**What you have to do:**
Set down the entries exactly as they appear, apart from the images, which stay out.

(Beginning of Recorded data)

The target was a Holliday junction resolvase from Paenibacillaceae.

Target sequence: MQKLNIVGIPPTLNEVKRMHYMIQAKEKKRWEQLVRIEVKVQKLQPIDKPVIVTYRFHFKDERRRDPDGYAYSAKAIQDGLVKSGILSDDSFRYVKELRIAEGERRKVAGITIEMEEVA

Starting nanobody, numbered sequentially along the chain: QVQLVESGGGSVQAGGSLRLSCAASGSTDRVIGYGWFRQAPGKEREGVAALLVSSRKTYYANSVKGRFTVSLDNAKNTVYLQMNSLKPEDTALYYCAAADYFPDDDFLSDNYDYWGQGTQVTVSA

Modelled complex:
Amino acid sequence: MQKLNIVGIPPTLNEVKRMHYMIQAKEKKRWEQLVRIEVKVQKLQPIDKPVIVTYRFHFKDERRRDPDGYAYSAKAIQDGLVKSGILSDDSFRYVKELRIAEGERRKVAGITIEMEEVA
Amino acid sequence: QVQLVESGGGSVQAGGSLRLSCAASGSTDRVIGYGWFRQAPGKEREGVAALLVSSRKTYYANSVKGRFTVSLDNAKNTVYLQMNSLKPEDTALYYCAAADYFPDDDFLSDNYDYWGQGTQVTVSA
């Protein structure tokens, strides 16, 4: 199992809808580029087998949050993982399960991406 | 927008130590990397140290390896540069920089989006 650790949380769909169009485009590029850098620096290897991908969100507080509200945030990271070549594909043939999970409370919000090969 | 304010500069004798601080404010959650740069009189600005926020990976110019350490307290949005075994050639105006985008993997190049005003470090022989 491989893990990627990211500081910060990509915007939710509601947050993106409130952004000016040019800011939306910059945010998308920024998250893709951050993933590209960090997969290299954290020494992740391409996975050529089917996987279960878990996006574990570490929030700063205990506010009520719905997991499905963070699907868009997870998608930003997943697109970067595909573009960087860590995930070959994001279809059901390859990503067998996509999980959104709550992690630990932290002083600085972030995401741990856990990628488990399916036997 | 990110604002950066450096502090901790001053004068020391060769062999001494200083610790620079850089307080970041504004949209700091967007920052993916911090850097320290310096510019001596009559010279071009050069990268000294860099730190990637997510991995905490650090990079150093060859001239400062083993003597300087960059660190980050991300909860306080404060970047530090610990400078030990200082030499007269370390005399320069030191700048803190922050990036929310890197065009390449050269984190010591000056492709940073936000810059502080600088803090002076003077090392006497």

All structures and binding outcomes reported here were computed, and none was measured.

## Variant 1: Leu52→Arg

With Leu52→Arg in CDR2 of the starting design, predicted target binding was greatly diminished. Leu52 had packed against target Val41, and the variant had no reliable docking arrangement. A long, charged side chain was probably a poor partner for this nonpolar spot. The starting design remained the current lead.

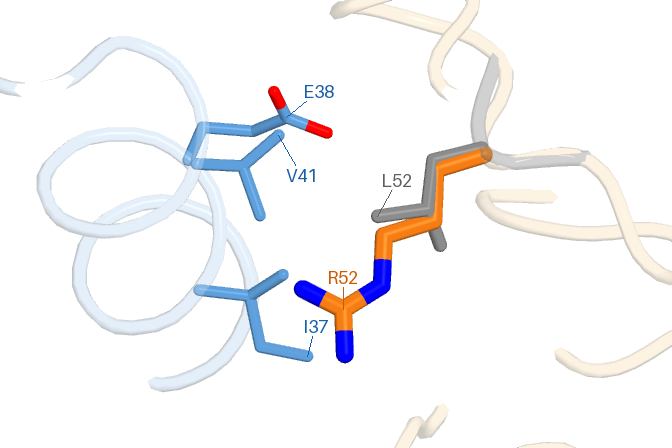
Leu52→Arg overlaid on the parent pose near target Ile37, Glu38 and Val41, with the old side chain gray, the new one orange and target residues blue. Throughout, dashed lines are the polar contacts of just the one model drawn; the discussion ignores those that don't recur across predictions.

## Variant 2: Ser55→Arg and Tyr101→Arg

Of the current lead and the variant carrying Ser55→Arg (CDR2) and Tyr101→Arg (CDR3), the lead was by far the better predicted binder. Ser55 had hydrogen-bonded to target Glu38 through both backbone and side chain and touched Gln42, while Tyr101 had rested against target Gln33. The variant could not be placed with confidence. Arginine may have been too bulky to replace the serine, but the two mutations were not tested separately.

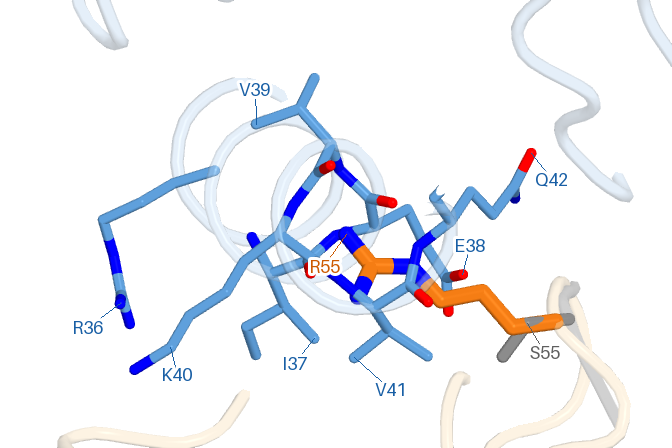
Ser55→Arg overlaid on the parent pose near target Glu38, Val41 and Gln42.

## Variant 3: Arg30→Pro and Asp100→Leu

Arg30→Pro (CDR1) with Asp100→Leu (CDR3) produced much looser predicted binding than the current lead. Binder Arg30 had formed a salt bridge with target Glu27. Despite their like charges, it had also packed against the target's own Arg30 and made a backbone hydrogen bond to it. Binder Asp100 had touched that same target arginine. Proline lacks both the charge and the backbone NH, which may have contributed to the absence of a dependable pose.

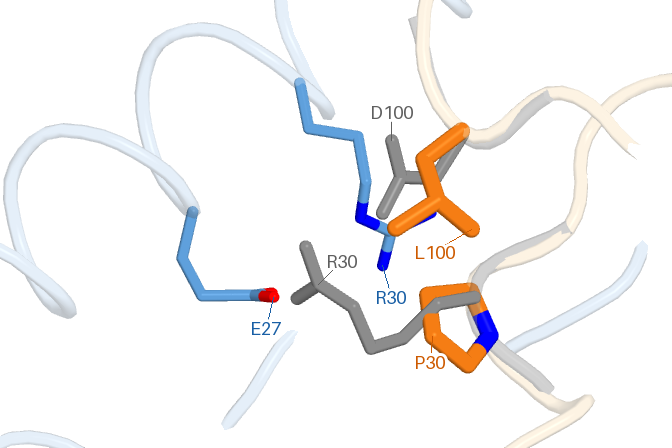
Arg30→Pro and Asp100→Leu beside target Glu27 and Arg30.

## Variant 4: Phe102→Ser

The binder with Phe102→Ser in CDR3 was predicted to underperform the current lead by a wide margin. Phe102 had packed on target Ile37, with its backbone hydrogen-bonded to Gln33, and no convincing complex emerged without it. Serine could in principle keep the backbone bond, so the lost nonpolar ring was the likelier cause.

(End of Recorded data)

**Worked solution:**
The target was a Holliday junction resolvase from Paenibacillaceae.

Target sequence: MQKLNIVGIPPTLNEVKRMHYMIQAKEKKRWEQLVRIEVKVQKLQPIDKPVIVTYRFHFKDERRRDPDGYAYSAKAIQDGLVKSGILSDDSFRYVKELRIAEGERRKVAGITIEMEEVA

Starting nanobody, numbered sequentially along the chain: QVQLVESGGGSVQAGGSLRLSCAASGSTDRVIGYGWFRQAPGKEREGVAALLVSSRKTYYANSVKGRFTVSLDNAKNTVYLQMNSLKPEDTALYYCAAADYFPDDDFLSDNYDYWGQGTQVTVSA

Modelled complex:
Amino acid sequence: MQKLNIVGIPPTLNEVKRMHYMIQAKEKKRWEQLVRIEVKVQKLQPIDKPVIVTYRFHFKDERRRDPDGYAYSAKAIQDGLVKSGILSDDSFRYVKELRIAEGERRKVAGITIEMEEVA
Amino acid sequence: QVQLVESGGGSVQAGGSLRLSCAASGSTDRVIGYGWFRQAPGKEREGVAALLVSSRKTYYANSVKGRFTVSLDNAKNTVYLQMNSLKPEDTALYYCAAADYFPDDDFLSDNYDYWGQGTQVTVSA
């Protein structure tokens, strides 16, 4: 199992809808580029087998949050993982399960991406 | 927008130590990397140290390896540069920089989006 650790949380769909169009485009590029850098620096290897991908969100507080509200945030990271070549594909043939999970409370919000090969 | 304010500069004798601080404010959650740069009189600005926020990976110019350490307290949005075994050639105006985008993997190049005003470090022989 491989893990990627990211500081910060990509915007939710509601947050993106409130952004000016040019800011939306910059945010998308920024998250893709951050993933590209960090997969290299954290020494992740391409996975050529089917996987279960878990996006574990570490929030700063205990506010009520719905997991499905963070699907868009997870998608930003997943697109970067595909573009960087860590995930070959994001279809059901390859990503067998996509999980959104709550992690630990932290002083600085972030995401741990856990990628488990399916036997 | 990110604002950066450096502090901790001053004068020391060769062999001494200083610790620079850089307080970041504004949209700091967007920052993916911090850097320290310096510019001596009559010279071009050069990268000294860099730190990637997510991995905490650090990079150093060859001239400062083993003597300087960059660190980050991300909860306080404060970047530090610990400078030990200082030499007269370390005399320069030191700048803190922050990036929310890197065009390449050269984190010591000056492709940073936000810059502080600088803090002076003077090392006497």

All structures and binding outcomes reported here were computed, and none was measured.

## Variant 1: Leu52→Arg

With Leu52→Arg in CDR2 of the starting design, predicted target binding was greatly diminished. Leu52 had packed against target Val41, and the variant had no reliable docking arrangement. A long, charged side chain was probably a poor partner for this nonpolar spot. The starting design remained the current lead.

Leu52→Arg overlaid on the parent pose near target Ile37, Glu38 and Val41, with the old side chain gray, the new one orange and target residues blue. Throughout, dashed lines are the polar contacts of just the one model drawn; the discussion ignores those that don't recur across predictions.

## Variant 2: Ser55→Arg and Tyr101→Arg

Of the current lead and the variant carrying Ser55→Arg (CDR2) and Tyr101→Arg (CDR3), the lead was by far the better predicted binder. Ser55 had hydrogen-bonded to target Glu38 through both backbone and side chain and touched Gln42, while Tyr101 had rested against target Gln33. The variant could not be placed with confidence. Arginine may have been too bulky to replace the serine, but the two mutations were not tested separately.

Ser55→Arg overlaid on the parent pose near target Glu38, Val41 and Gln42.

## Variant 3: Arg30→Pro and Asp100→Leu

Arg30→Pro (CDR1) with Asp100→Leu (CDR3) produced much looser predicted binding than the current lead. Binder Arg30 had formed a salt bridge with target Glu27. Despite their like charges, it had also packed against the target's own Arg30 and made a backbone hydrogen bond to it. Binder Asp100 had touched that same target arginine. Proline lacks both the charge and the backbone NH, which may have contributed to the absence of a dependable pose.

Arg30→Pro and Asp100→Leu beside target Glu27 and Arg30.

## Variant 4: Phe102→Ser

The binder with Phe102→Ser in CDR3 was predicted to underperform the current lead by a wide margin. Phe102 had packed on target Ile37, with its backbone hydrogen-bonded to Gln33, and no convincing complex emerged without it. Serine could in principle keep the backbone bond, so the lost nonpolar ring was the likelier cause.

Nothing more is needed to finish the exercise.